Spider-Man, Superman and Jewish survivors of the Holocaust really do have something in common.

“Chutz-Pow! Superheroes of the Holocaust,” a Pittsburgh-based publication, has turned the lives of Pittsburgh Holocaust survivors into cape-wearing Upstanders — a term for people who took positive action to stop hate crimes from happening and who risked their lives for the sake of humanity. The comic book’s launch party this past Thursday brought hundreds of people together to engage with the book’s creators at the Toonseum in downtown Pittsburgh.

The plan for a comic book was broken down into three parts.

>> First, The Holocaust Center of the Jewish Federation of Greater Pittsburgh would serve as a host to a multipanel art exhibit illustrating the lives of the Upstanders, a phase of the exhibit that also included engagement with this summer’s Three Rivers Arts Festival, where visitors to the “Chutz-Pow!” tent crafted their own superhero masks.

>> The team then decided to create an actual comic book to further tell the story of some of the Holocaust heroes displayed at the Center and Arts Festival.

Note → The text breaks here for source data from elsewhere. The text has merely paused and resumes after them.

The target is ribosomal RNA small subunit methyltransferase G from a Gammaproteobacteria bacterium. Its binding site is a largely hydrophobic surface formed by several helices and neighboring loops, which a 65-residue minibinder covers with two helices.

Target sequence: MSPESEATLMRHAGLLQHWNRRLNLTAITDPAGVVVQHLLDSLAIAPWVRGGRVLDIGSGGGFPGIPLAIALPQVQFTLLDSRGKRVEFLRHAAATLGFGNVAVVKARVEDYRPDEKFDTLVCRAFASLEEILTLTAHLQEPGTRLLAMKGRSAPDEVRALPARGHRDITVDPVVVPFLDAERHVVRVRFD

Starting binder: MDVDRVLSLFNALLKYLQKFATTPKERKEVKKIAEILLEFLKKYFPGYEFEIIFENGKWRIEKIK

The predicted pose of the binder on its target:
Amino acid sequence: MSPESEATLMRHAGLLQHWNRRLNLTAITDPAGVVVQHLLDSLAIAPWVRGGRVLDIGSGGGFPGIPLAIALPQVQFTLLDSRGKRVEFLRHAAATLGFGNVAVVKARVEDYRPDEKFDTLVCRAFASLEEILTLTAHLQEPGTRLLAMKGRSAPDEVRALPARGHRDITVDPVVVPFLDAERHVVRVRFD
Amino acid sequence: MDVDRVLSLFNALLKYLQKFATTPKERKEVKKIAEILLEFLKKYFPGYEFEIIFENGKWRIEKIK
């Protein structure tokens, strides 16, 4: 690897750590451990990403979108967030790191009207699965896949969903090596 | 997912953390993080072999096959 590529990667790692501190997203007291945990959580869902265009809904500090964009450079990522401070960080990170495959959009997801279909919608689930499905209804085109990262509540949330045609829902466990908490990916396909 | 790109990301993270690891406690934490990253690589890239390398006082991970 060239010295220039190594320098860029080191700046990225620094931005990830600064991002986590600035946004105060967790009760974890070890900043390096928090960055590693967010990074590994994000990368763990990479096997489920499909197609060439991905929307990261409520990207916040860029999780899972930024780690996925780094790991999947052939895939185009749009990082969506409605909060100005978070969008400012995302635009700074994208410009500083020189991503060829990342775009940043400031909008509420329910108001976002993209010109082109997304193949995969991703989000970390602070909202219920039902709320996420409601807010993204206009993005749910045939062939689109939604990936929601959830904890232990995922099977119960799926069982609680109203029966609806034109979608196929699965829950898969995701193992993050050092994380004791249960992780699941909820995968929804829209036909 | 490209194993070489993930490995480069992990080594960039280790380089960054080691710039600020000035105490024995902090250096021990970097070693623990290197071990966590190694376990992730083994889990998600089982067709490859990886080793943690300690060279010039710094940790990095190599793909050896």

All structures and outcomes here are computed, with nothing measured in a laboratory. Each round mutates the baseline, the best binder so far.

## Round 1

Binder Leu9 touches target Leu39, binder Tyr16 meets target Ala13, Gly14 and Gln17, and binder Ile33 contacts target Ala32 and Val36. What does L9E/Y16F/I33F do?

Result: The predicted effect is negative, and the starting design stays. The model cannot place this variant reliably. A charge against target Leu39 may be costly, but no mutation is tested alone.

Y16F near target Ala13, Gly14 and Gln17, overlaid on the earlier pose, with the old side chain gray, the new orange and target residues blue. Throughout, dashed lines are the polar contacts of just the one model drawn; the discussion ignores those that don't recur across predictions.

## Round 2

>> Next, stage 3 will promote an ongoing educational component through the Holocaust Center, set to be utilized in middle schools and high schools as an aid in teaching about the Holocaust.

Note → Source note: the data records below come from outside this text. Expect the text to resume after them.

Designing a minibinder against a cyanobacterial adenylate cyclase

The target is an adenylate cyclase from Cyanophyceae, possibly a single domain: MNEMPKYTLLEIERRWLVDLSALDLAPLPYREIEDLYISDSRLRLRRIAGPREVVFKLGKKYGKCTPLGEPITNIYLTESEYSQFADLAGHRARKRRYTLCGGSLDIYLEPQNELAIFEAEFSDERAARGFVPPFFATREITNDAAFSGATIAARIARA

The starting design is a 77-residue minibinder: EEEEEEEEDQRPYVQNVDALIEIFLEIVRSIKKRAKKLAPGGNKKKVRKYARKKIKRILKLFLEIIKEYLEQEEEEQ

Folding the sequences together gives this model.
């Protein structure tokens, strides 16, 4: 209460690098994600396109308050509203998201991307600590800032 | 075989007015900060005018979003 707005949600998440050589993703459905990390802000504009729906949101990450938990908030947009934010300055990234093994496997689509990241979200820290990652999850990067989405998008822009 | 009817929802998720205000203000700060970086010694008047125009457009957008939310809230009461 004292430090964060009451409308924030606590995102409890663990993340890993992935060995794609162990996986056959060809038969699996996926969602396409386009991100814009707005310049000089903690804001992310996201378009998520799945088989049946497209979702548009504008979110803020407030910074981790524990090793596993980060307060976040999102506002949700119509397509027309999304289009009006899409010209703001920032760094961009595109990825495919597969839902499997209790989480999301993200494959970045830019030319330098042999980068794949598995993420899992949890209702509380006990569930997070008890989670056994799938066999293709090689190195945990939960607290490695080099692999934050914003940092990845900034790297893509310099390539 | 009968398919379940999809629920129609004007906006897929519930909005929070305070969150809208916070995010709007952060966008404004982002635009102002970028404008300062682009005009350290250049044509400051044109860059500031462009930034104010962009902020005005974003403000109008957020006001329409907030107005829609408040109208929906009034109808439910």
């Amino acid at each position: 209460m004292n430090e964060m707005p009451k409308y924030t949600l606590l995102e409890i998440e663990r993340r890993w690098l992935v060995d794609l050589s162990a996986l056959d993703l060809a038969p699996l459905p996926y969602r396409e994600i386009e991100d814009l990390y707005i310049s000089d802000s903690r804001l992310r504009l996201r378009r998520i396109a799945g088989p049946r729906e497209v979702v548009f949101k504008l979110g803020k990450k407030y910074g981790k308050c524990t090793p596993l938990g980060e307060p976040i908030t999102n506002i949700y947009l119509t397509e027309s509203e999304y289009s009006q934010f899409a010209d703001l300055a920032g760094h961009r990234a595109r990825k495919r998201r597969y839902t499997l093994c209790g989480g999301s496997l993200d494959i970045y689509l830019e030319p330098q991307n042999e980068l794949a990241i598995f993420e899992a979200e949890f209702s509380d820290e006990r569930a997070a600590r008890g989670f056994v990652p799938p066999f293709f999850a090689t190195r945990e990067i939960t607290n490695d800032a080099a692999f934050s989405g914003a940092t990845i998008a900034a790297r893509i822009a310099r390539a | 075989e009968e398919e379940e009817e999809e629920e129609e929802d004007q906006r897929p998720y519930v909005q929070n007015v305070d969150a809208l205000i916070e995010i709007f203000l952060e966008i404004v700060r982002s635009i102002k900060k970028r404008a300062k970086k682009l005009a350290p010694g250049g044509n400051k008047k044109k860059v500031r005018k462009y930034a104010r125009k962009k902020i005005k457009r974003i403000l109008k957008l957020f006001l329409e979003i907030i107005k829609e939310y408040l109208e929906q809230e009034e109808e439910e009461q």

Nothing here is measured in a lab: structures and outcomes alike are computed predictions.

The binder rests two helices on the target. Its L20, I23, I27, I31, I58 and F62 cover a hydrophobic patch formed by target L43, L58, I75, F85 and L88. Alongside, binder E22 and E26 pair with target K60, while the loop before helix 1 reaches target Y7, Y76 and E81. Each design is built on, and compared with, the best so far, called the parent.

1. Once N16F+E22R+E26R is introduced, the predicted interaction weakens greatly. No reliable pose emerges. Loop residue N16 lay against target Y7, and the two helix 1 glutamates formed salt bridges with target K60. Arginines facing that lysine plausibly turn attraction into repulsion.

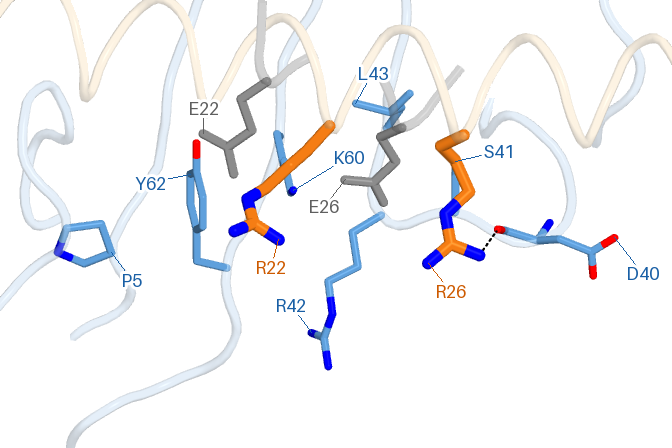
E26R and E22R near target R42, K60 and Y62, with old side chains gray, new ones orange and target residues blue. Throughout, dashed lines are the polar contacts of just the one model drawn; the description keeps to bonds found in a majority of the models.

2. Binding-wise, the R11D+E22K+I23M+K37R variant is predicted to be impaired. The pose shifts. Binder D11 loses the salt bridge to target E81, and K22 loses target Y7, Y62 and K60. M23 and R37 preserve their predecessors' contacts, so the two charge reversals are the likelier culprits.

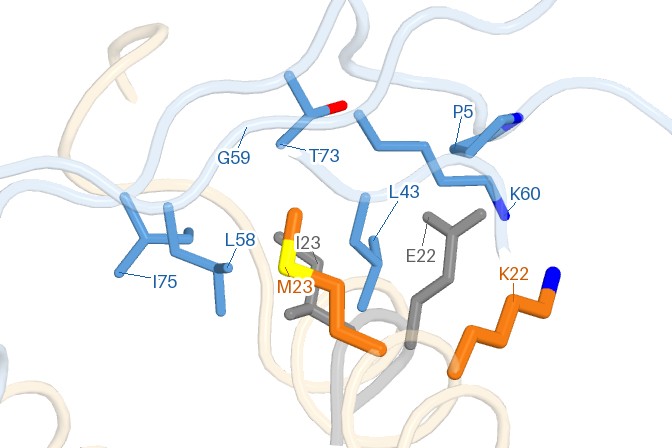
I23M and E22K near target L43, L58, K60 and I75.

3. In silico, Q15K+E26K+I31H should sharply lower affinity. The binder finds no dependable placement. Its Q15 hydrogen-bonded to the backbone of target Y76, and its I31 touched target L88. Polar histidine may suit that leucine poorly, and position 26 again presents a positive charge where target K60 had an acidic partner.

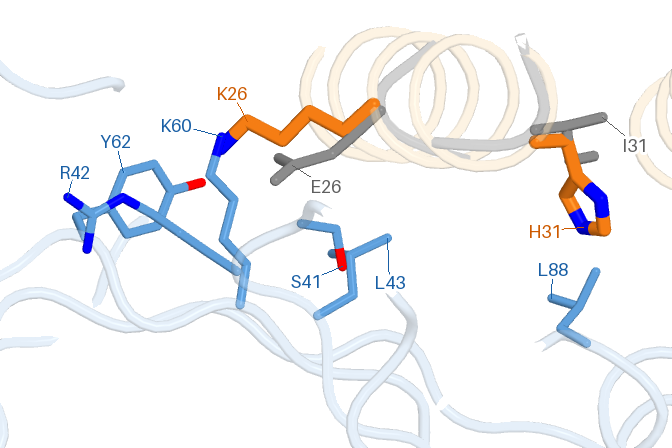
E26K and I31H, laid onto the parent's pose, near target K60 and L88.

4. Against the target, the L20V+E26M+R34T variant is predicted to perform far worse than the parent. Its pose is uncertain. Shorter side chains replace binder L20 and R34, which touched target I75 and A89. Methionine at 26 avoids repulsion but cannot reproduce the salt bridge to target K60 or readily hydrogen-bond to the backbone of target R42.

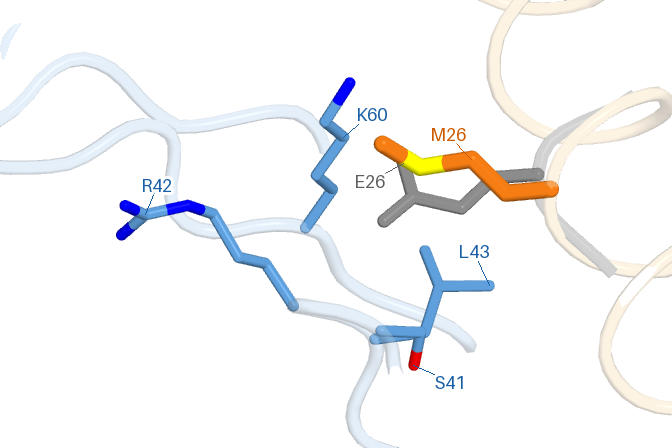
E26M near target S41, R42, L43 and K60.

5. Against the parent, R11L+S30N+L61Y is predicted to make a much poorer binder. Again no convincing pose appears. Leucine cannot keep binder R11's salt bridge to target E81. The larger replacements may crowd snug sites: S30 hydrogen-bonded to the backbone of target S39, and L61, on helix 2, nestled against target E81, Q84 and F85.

Its writer, Wayne Wise, jumped in feet first.

“I was contacted by Zach Zafris at the Holocaust Center last fall and asked to serve on the steering committee for this project,” Wise said of the November 2013 meeting. “At the time, I was brought in primarily as comic book historian, [as] many of the creators of the first comic books and characters in the 1930s and ’40s were Jewish.”

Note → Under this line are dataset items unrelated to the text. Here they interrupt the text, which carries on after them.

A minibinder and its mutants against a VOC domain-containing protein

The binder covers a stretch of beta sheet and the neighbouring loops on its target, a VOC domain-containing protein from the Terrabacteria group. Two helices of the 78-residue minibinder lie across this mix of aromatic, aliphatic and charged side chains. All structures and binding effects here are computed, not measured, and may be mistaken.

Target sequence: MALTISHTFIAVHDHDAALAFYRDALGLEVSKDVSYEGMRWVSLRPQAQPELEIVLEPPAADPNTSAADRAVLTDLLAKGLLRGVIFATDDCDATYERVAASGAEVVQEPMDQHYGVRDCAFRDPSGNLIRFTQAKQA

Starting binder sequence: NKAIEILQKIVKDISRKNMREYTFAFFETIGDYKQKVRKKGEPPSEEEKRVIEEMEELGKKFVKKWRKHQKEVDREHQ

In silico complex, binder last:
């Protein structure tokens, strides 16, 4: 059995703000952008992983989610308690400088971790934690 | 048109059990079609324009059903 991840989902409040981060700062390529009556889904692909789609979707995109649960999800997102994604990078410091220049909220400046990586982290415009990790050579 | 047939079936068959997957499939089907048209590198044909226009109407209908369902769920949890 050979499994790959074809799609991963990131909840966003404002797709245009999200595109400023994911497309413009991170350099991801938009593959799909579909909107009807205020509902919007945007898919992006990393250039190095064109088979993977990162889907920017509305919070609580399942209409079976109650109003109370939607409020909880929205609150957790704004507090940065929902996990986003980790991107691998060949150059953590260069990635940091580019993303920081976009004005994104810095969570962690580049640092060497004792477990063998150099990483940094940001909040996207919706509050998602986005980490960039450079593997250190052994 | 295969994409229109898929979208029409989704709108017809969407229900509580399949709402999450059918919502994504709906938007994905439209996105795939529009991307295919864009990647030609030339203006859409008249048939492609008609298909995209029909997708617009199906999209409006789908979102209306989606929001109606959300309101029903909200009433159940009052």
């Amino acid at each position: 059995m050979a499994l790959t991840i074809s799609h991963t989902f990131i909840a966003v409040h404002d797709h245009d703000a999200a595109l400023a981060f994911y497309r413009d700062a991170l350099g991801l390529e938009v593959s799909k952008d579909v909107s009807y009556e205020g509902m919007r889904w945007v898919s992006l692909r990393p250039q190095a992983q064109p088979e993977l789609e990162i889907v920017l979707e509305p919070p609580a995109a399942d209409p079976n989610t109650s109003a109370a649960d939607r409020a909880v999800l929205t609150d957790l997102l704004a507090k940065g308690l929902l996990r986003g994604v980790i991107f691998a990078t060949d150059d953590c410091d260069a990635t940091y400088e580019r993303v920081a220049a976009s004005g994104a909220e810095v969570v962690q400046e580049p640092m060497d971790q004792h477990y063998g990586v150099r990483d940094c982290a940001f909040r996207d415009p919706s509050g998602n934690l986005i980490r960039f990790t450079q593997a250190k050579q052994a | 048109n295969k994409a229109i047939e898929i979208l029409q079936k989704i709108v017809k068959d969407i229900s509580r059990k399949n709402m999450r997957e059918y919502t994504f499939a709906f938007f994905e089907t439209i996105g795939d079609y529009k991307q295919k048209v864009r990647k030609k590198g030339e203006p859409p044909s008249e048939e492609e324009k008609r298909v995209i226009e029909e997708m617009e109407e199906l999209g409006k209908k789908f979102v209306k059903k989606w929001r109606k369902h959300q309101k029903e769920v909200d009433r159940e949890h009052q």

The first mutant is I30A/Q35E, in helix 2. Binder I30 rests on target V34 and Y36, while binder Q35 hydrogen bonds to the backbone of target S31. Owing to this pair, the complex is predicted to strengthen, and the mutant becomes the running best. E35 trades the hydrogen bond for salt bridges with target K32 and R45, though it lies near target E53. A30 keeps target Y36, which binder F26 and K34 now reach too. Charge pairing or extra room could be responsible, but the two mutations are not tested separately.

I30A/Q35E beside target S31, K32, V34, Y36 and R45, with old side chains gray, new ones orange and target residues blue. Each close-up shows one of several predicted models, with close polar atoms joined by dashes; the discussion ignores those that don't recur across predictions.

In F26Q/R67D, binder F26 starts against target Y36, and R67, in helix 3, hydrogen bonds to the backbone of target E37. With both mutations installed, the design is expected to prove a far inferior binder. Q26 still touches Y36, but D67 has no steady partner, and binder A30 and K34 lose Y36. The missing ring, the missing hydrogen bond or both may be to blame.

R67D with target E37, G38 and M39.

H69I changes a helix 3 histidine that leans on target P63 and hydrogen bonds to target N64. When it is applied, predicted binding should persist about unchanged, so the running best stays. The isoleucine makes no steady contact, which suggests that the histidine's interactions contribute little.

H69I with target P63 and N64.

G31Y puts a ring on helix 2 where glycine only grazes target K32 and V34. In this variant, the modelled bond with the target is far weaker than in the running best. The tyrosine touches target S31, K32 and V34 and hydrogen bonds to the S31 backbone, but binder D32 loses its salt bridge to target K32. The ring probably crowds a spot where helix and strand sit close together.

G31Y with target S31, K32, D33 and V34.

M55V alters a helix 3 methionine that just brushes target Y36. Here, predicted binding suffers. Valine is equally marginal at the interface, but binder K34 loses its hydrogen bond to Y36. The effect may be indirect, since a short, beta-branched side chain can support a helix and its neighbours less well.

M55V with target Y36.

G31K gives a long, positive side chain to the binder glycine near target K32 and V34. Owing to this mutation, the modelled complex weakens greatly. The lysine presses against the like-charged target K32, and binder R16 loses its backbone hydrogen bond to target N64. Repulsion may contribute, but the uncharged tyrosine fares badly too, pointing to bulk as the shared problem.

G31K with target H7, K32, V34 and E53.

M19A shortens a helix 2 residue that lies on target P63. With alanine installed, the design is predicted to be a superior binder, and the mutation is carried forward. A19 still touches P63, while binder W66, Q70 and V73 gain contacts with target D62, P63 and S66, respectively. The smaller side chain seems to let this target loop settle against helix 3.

He soon began writing a full-fledged comic book and called on area artists to bring his words to life.

Marcel Walker was brought in to illustrate a panel based on Malka and Moshe Baran’s lives. Malka, who lived in Squirrel Hill’s Maxon Towers until her death in 2007, was 15 years old when she and her mother were sent to live and work in a Nazi labor camp. Walker portrayed Malka in the same way she would have told her own story — as a humanitarian who seized the human goodness aspect of each situation in which she was placed.

“I feel that Malka Baran’s story is the emotional epicenter of the “Chutz-Pow!” comic book,” Walker said. “There’s a panel I drew of her draping a blanket around a child … to imply a superhero and her cape.”

Walker takes the humanity angle very seriously.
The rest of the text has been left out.